La junte au pouvoir avait réclamé cette mesure pour relancer les activités d'extractions à l'arrêt depuis janvier sur le site de Loulo-Gounkoto, dans l'ouest du pays, un des plus importants gisements aurifères au monde, détenu à 80% par le groupe minier et à 20% par le Mali.
Zoumana Makadji, nommé administrateur provisoire, aura la tâche "d'ouvrir la mine dans les plus brefs délais", a dit à l'AFP un magistrat du tribunal de commerce.
- Arbitrage international -
Dans un communiqué, Barrick a confirmé avoir perdu le "contrôle opérationnel" de la mine et rappelle que l'entreprise a entamé une procédure d'arbitrage auprès du Centre international pour le règlement des différends relatifs aux investissements (CIRDI), une organisation de la Banque mondiale basée à Washington.
Une source représentant les intérêts de l'Etat malien au procès a indiqué à l'AFP que cette mesure permet de "protéger les intérêts économiques nationaux" et évite "la fermeture brutale de la mine en l'absence d'un accord révisé".
"Au bout de six mois, le juge constatera l'évolution des négociations et ou d'un accord et avisera", a expliqué à l'AFP le magistrat du tribunal du commerce.
Barrick s'était dite "contrainte" de devoir arrêter ses opérations à Loulo-Gounkoto après la saisie le 11 janvier de trois tonnes d'or sur le site par des soldats venus en hélicoptère.
La junte empêchait déjà Barrick d'exporter l'or du site et quatre employés maliens de la compagnie sont en détention depuis novembre.
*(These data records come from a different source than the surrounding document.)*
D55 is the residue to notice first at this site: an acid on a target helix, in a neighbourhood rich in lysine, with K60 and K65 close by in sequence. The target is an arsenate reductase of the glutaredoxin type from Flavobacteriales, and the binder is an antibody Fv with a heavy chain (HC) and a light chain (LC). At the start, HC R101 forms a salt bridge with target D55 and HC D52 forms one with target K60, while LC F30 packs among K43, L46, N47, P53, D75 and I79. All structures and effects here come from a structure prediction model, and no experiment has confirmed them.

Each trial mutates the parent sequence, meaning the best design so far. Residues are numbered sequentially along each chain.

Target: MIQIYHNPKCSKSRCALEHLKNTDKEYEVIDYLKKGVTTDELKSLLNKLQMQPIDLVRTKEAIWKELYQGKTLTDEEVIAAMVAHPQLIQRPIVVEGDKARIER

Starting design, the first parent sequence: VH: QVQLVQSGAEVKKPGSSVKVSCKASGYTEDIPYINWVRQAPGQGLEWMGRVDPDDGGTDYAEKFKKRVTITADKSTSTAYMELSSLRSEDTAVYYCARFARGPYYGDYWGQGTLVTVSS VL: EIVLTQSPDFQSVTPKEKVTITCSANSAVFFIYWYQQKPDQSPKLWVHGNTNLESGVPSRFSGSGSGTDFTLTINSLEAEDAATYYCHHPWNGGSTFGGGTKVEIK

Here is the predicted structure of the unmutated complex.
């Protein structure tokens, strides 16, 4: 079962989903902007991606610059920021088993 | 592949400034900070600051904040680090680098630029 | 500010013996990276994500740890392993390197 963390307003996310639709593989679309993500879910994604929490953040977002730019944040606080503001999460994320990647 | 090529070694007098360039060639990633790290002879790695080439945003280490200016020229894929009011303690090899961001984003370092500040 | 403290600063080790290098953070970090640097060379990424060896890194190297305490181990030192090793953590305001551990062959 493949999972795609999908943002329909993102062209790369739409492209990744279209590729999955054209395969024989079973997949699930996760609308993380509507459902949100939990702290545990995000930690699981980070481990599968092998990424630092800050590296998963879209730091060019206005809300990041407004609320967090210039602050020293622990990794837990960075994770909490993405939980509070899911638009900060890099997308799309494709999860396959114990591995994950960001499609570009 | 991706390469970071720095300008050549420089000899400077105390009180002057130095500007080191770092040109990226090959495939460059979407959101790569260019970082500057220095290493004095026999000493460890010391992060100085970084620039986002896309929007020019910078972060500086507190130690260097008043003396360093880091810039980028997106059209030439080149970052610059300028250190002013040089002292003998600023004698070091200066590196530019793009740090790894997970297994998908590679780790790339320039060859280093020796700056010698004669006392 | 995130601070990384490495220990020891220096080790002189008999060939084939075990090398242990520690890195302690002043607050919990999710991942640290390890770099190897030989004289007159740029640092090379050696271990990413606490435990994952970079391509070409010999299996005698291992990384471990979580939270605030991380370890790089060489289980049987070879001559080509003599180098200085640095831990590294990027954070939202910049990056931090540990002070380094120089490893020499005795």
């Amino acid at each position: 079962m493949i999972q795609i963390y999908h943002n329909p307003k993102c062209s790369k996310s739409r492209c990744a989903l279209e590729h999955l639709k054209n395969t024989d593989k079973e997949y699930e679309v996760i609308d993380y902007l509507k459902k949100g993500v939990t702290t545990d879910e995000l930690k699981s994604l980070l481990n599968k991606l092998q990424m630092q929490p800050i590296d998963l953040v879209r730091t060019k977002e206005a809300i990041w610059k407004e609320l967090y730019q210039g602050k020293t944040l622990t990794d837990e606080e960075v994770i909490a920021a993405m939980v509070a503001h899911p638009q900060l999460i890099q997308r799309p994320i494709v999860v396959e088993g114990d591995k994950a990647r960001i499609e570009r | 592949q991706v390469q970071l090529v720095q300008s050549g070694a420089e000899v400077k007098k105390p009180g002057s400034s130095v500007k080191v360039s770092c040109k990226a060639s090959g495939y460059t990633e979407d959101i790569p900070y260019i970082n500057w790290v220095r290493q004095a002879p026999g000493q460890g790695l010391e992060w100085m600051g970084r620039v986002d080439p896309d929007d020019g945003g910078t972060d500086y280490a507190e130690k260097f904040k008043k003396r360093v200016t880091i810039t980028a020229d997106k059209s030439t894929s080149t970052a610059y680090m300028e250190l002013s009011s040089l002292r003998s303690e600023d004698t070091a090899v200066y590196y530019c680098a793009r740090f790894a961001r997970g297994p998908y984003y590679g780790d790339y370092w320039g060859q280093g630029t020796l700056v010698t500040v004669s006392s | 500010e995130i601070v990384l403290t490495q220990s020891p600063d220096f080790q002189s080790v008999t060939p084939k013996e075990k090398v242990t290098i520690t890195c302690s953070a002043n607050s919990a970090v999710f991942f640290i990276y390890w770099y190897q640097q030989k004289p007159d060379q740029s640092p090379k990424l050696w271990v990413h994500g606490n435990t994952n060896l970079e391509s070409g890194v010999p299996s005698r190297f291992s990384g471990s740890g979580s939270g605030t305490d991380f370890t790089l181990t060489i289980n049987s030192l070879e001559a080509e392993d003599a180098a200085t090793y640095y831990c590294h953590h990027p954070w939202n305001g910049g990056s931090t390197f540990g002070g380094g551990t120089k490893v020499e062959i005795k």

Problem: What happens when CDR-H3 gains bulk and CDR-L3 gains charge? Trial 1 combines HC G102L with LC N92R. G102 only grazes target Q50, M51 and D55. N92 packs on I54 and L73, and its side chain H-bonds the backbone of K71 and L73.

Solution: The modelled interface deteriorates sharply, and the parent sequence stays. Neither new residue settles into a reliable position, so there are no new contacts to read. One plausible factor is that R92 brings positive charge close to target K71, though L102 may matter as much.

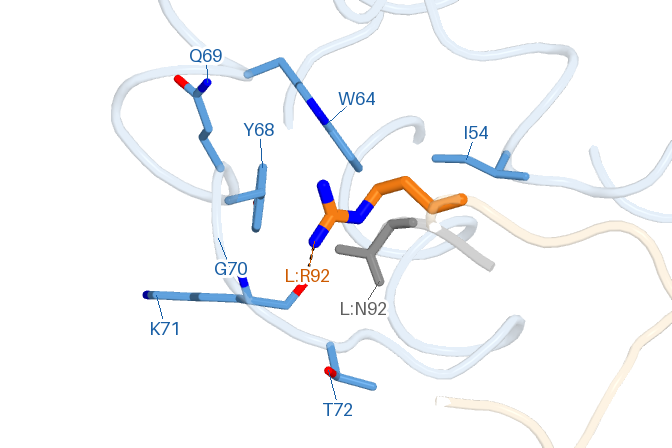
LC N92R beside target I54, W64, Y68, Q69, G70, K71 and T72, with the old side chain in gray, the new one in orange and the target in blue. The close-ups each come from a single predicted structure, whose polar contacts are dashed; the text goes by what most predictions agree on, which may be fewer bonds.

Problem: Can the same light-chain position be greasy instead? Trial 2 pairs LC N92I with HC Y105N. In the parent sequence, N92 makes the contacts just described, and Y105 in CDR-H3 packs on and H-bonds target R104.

Ces actions "injustifiées (...) ont menées à la suspension temporaire des opérations", a rappelé lundi Barrick dans son communiqué, qui affirme toutefois vouloir trouver "une solution constructive et mutuellement acceptable".
- Souveraineté économique -
Au nom de la souveraineté économique du pays, le Mali a réformé son code minier en 2024 et réclame des centaines de millions de dollars d'arriérés d'impôts à Barrick.
Les militaires arrivés au pouvoir par la force en 2020 cherchent à obtenir une part plus importante des revenus générés par les activités extractives, y compris celles du complexe souterrain et à ciel ouvert de Loulo-Gounkoto.
Invoquant le "non paiement d'impôts", les services fiscaux maliens ont fermé les bureaux du groupe minier à Bamako en avril dernier.
Selon Barrick, 85 millions de dollars ont déjà été versés à l'Etat malien en octobre "dans le cadre des négociations".
Le 8 mai, le gouvernement malien avait introduit devant le tribunal du commerce de Bamako une requête en vue d'imposer une administration provisoire sur le site de Loulo-Gounkoto.
"Depuis 2024, l'Etat est dans un bras de fer avec les majors qui produisent l'or au Mali. Barrick, comme les autres, sont accusés d'avoir ouvert des comptes offshores, ce que la législation permet", avait expliqué à l'AFP une source proche de Barrick.
L'or contribue à un quart du budget national de ce pays d'Afrique de l'Ouest.
Le Mali, l'un des pays les plus pauvres au monde, est dirigé par des militaires depuis deux coups d'Etat en 2020 et 2021.
La junte a fait de la lutte contre la corruption et de la restauration de la souveraineté nationale sur les ressources naturelles ses mantras. Ils accordent une attention toute particulière aux revenus juteux de l'industrie minière.